[Task description] Among the lines below, take the one holding "R4L beside target P74, H75 and D78.", the one holding "Q: First-strand F8", and all lines between them. Set them down exactly.

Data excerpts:
==================================================
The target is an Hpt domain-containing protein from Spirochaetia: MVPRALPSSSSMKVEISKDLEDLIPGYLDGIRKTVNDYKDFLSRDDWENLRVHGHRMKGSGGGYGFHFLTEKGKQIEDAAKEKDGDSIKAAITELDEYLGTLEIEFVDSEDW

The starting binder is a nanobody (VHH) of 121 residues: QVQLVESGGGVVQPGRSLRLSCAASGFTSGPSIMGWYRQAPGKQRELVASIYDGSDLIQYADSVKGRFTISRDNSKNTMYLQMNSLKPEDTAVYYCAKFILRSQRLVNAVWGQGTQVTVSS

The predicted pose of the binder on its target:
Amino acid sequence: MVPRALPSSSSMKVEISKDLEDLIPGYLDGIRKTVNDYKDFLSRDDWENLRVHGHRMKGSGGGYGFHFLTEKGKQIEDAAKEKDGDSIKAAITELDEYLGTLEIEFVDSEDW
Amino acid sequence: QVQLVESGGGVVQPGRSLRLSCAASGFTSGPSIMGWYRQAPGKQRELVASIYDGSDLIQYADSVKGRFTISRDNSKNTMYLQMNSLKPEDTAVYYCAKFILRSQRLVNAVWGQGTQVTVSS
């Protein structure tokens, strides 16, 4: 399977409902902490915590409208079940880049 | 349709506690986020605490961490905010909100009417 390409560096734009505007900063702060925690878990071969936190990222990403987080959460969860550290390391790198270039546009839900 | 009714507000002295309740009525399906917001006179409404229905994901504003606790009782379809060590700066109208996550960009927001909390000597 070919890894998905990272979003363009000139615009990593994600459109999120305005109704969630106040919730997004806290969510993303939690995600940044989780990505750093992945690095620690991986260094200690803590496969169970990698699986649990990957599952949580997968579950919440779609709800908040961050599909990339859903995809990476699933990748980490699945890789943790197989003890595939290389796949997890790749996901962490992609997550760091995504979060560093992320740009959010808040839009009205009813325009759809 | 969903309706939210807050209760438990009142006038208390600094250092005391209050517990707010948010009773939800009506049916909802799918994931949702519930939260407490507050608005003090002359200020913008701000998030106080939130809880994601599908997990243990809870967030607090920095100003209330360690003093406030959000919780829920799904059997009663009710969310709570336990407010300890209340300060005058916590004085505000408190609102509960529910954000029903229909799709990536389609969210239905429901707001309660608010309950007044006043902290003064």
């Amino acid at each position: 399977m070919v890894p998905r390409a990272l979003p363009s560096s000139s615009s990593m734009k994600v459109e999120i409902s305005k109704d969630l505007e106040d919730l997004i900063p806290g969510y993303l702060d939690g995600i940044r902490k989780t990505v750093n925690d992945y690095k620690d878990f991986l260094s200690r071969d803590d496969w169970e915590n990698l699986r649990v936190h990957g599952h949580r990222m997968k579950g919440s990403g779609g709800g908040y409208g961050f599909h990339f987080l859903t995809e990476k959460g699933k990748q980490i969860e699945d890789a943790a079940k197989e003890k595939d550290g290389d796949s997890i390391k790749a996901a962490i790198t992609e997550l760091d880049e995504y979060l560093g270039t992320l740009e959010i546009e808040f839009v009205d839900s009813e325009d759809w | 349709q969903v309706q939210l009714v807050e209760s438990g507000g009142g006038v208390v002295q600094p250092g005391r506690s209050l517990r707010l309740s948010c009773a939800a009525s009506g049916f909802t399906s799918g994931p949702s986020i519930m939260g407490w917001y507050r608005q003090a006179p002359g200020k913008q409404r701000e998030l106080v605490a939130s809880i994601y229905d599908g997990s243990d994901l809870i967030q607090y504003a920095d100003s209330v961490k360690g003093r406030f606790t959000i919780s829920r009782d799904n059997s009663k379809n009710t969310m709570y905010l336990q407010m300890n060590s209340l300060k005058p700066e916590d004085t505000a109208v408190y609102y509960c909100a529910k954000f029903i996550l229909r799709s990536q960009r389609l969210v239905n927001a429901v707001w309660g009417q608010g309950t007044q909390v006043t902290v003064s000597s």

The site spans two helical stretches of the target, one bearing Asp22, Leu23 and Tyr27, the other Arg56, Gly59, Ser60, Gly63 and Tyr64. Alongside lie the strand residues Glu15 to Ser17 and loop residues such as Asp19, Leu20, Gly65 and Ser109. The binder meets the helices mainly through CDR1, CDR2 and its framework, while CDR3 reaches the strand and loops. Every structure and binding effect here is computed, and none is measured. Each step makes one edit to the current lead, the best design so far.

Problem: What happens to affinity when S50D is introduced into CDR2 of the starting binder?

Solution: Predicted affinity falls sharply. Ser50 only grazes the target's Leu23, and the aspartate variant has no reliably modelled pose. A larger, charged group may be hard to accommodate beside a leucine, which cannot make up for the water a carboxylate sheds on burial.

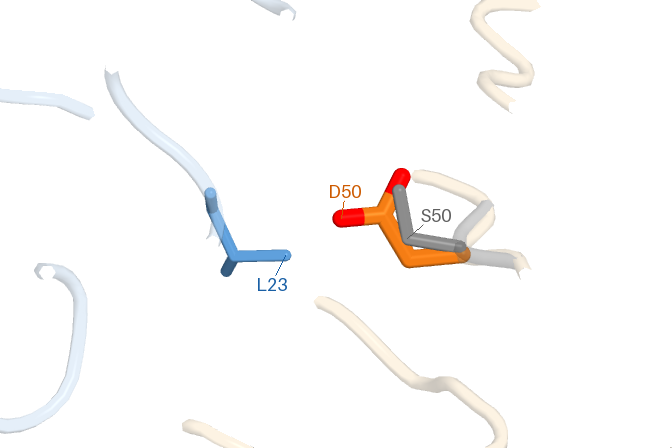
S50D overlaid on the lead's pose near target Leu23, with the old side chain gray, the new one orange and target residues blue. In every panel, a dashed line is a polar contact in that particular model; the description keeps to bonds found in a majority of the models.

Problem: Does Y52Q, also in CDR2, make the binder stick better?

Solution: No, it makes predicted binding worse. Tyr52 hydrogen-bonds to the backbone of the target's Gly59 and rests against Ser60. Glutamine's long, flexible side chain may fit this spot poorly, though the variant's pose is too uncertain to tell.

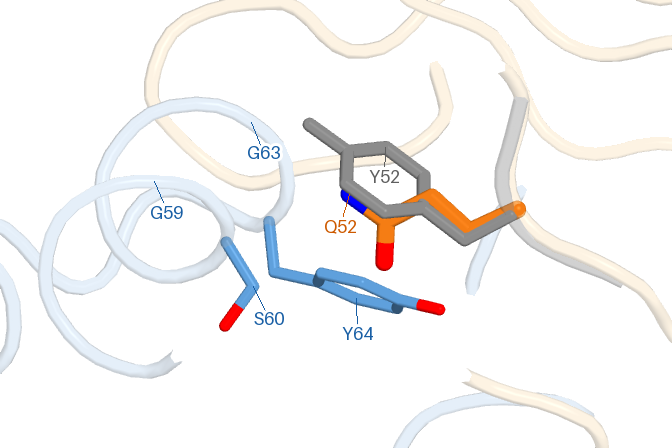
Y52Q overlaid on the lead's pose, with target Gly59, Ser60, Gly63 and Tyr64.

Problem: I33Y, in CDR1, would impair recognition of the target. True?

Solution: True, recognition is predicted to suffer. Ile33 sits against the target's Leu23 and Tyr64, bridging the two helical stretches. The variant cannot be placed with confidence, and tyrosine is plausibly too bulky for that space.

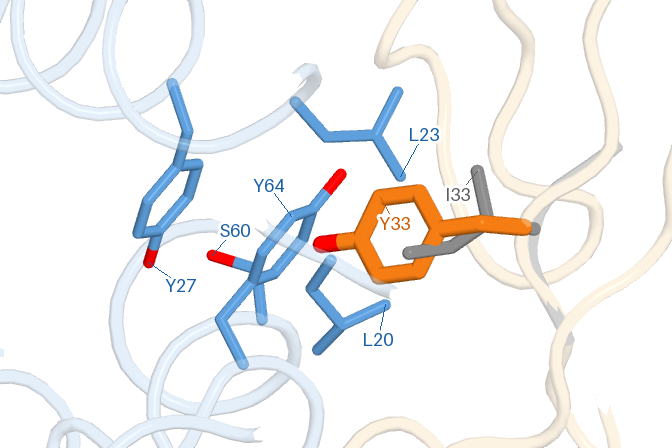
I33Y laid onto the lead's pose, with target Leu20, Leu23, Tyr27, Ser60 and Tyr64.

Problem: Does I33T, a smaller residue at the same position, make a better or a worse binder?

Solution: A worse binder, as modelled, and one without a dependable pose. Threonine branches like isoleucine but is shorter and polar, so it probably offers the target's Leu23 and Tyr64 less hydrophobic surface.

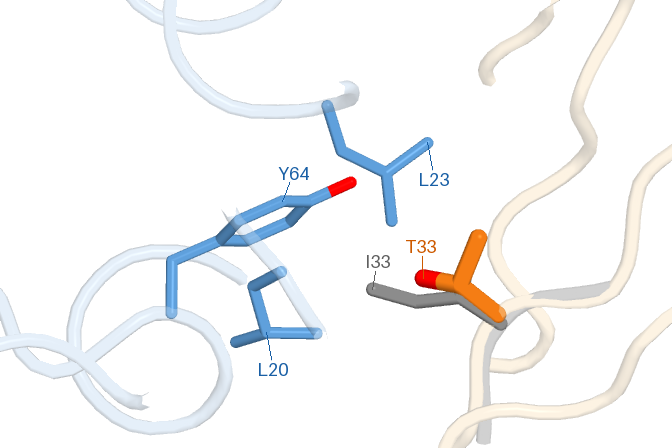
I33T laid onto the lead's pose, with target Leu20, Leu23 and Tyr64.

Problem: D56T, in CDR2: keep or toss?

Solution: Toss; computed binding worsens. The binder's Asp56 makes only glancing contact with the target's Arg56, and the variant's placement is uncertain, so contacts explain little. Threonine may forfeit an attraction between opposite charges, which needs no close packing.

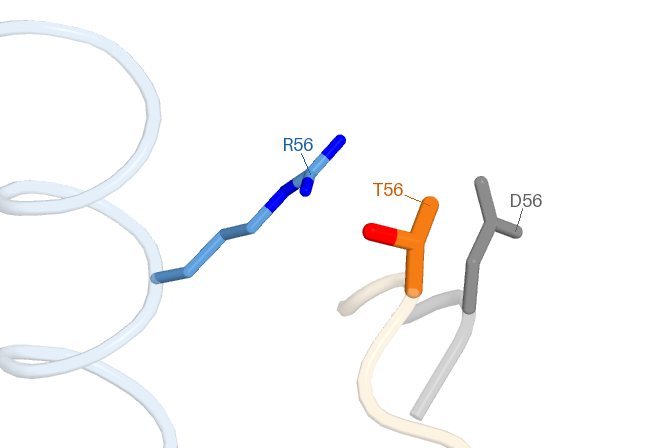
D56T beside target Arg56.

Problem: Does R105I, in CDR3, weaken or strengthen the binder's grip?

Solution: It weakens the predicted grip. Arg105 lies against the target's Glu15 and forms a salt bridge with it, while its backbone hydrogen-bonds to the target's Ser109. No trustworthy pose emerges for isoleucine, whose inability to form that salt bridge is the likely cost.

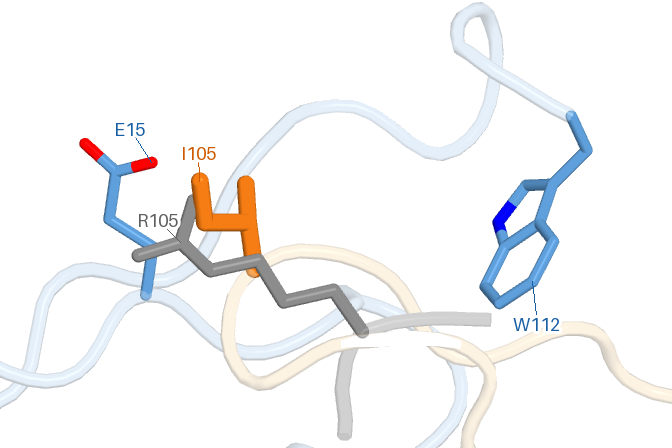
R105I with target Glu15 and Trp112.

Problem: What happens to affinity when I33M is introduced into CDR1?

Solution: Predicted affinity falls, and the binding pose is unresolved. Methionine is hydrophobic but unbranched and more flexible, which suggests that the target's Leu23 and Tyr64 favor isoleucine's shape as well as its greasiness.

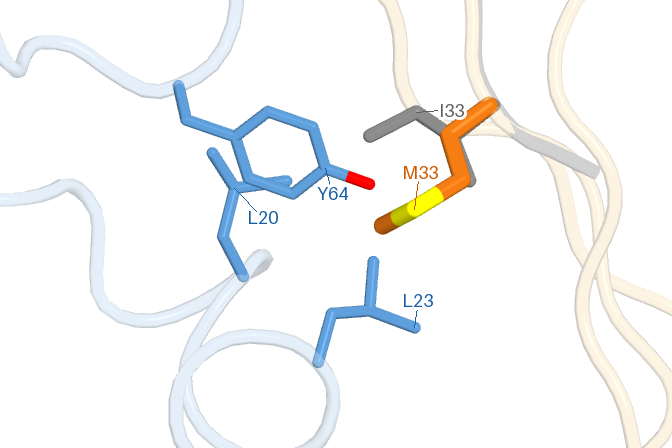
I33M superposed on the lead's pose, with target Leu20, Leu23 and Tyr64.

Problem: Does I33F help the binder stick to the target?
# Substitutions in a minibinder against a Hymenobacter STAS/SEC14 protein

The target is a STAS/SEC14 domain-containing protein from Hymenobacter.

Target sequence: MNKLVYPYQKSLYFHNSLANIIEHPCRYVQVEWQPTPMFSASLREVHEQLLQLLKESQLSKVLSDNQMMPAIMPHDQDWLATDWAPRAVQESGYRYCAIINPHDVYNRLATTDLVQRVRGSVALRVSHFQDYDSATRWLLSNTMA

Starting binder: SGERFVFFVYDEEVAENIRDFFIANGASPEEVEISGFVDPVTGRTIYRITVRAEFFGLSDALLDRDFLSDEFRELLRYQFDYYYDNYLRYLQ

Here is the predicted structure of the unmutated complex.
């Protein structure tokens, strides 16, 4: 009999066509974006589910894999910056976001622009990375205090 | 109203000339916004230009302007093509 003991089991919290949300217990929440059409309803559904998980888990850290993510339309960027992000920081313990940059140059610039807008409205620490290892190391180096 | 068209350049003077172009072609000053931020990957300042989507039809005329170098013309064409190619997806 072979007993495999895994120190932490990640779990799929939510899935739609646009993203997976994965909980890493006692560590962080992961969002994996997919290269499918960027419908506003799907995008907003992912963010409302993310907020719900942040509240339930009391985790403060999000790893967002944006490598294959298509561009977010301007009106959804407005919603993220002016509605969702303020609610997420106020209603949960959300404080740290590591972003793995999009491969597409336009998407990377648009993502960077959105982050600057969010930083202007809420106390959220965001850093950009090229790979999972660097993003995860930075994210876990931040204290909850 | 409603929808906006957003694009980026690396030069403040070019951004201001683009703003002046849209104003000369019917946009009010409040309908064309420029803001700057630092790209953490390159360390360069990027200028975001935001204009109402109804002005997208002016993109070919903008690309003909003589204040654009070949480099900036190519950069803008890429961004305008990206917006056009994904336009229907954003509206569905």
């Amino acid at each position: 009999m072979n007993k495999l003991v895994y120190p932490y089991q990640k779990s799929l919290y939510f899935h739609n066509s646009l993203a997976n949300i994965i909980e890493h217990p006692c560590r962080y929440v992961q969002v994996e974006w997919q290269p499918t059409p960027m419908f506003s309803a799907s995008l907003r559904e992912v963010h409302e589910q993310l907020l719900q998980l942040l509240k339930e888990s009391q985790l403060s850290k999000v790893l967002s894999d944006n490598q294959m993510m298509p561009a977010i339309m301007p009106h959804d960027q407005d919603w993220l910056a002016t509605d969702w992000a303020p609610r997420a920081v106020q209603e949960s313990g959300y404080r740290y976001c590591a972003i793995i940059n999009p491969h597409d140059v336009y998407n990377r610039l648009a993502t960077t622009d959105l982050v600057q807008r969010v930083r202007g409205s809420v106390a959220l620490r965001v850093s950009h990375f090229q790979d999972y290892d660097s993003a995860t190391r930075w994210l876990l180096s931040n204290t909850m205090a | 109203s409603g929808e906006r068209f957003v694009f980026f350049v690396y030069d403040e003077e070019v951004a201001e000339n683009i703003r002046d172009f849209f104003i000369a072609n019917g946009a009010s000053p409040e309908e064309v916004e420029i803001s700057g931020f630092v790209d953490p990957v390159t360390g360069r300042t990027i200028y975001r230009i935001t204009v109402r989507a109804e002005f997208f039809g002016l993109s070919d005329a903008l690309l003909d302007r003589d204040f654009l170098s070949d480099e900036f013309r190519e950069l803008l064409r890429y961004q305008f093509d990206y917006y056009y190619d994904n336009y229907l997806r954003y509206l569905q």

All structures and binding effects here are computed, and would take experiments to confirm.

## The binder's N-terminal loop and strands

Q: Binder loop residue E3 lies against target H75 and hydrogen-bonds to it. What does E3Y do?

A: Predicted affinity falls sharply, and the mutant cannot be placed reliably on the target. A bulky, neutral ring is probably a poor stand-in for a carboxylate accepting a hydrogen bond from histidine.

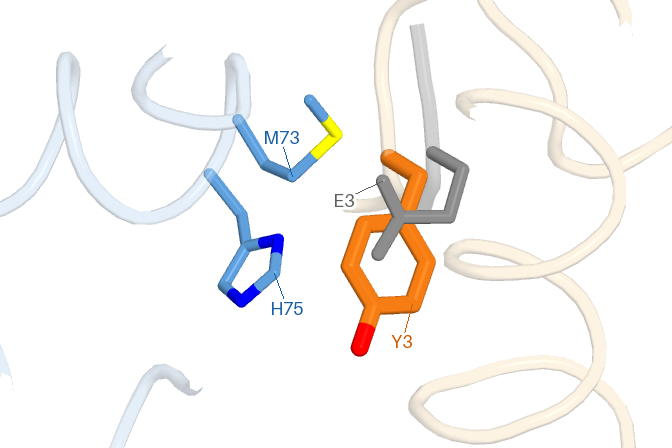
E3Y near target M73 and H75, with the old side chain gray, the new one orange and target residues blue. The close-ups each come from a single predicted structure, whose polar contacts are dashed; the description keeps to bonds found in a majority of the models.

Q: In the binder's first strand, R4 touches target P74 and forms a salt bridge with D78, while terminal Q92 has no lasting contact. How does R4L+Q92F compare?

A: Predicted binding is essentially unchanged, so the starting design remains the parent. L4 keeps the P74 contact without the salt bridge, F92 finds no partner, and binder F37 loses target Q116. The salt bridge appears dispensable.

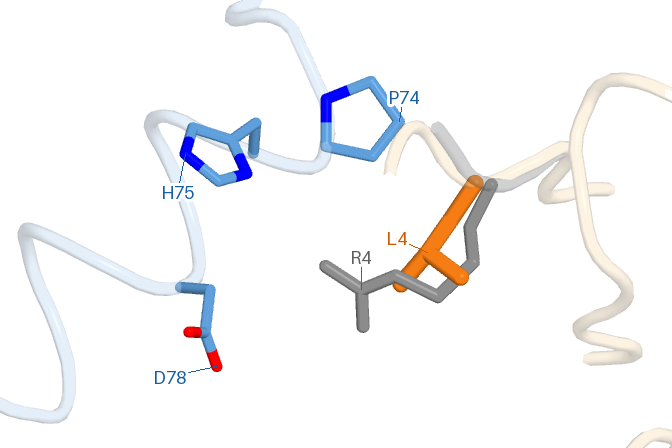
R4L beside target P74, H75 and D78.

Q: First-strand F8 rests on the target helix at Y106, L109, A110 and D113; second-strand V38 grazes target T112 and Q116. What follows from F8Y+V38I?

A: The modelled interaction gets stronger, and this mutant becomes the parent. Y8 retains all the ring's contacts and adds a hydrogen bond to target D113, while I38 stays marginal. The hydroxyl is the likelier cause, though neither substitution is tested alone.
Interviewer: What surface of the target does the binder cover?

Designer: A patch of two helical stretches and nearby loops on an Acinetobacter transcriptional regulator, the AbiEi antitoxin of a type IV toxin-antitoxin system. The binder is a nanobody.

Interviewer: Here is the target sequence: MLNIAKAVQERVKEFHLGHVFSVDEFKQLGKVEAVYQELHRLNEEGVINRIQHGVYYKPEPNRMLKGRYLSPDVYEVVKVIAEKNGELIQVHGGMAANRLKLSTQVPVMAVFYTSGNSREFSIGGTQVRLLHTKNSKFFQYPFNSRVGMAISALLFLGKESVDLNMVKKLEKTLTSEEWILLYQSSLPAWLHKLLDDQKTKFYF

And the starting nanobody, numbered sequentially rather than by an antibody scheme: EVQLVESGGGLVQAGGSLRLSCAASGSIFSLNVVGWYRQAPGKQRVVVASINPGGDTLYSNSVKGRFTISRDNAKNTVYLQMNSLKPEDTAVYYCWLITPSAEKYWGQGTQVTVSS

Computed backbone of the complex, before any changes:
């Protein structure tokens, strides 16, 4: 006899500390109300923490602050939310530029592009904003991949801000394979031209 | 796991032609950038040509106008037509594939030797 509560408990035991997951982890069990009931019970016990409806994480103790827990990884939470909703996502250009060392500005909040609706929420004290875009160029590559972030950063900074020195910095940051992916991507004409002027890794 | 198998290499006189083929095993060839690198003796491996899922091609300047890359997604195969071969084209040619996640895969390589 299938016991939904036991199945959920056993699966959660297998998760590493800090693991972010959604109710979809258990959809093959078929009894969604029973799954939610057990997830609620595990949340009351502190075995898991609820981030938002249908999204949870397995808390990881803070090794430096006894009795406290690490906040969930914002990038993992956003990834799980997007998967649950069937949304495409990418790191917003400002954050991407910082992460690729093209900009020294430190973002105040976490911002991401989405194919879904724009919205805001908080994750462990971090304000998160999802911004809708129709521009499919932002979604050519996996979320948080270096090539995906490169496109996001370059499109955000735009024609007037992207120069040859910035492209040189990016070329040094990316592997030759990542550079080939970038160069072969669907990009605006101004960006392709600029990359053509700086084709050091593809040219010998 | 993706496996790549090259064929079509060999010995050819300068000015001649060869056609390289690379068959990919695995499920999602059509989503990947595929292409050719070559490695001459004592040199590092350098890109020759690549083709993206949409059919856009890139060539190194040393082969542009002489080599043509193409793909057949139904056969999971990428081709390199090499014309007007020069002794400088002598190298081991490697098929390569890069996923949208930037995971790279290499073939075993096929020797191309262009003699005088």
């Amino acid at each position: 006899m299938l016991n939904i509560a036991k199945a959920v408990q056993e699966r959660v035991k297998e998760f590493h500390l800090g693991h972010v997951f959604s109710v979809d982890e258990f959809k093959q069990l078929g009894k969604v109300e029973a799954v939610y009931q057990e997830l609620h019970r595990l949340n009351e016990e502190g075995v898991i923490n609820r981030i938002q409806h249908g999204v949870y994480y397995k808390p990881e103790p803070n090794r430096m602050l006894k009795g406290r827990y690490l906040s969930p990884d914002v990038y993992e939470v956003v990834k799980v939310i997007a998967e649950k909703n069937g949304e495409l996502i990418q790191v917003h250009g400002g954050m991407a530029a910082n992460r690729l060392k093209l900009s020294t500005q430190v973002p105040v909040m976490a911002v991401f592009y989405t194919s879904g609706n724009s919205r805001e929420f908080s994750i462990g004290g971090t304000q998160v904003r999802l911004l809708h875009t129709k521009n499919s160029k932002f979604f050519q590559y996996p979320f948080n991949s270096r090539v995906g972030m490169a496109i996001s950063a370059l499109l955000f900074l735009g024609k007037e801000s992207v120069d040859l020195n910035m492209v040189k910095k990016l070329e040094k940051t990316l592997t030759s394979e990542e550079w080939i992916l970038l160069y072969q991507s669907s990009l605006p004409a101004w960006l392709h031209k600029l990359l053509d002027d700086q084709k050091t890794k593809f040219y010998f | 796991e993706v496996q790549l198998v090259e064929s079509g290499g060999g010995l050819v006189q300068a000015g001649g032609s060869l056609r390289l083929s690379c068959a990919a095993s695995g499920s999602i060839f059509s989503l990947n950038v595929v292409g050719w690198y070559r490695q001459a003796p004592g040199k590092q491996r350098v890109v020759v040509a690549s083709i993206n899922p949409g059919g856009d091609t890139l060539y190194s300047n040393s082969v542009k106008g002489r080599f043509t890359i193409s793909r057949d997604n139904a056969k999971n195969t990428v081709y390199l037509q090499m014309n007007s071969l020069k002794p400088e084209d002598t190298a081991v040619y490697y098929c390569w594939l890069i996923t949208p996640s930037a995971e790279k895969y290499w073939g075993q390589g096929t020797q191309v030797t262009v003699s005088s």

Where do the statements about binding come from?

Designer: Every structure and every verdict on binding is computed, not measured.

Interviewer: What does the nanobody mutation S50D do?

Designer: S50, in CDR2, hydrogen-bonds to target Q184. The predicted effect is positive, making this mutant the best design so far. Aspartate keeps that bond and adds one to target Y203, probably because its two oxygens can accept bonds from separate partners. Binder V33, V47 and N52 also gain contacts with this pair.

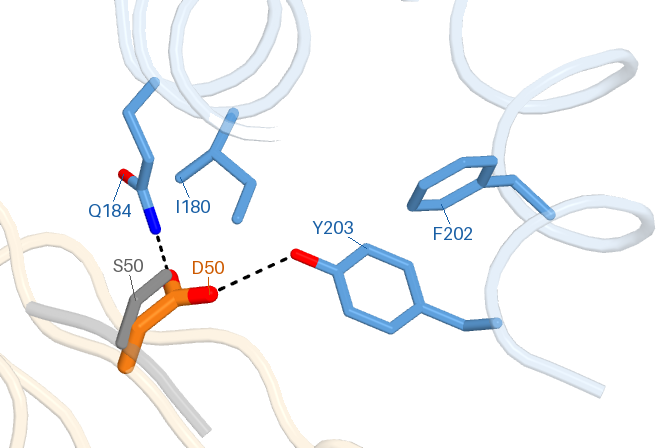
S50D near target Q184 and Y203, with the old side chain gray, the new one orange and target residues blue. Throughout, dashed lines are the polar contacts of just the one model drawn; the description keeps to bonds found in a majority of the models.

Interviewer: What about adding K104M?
==================================================
[Task result]
R4L beside target P74, H75 and D78.

Q: First-strand F8 rests on the target helix at Y106, L109, A110 and D113; second-strand V38 grazes target T112 and Q116. What follows from F8Y+V38I?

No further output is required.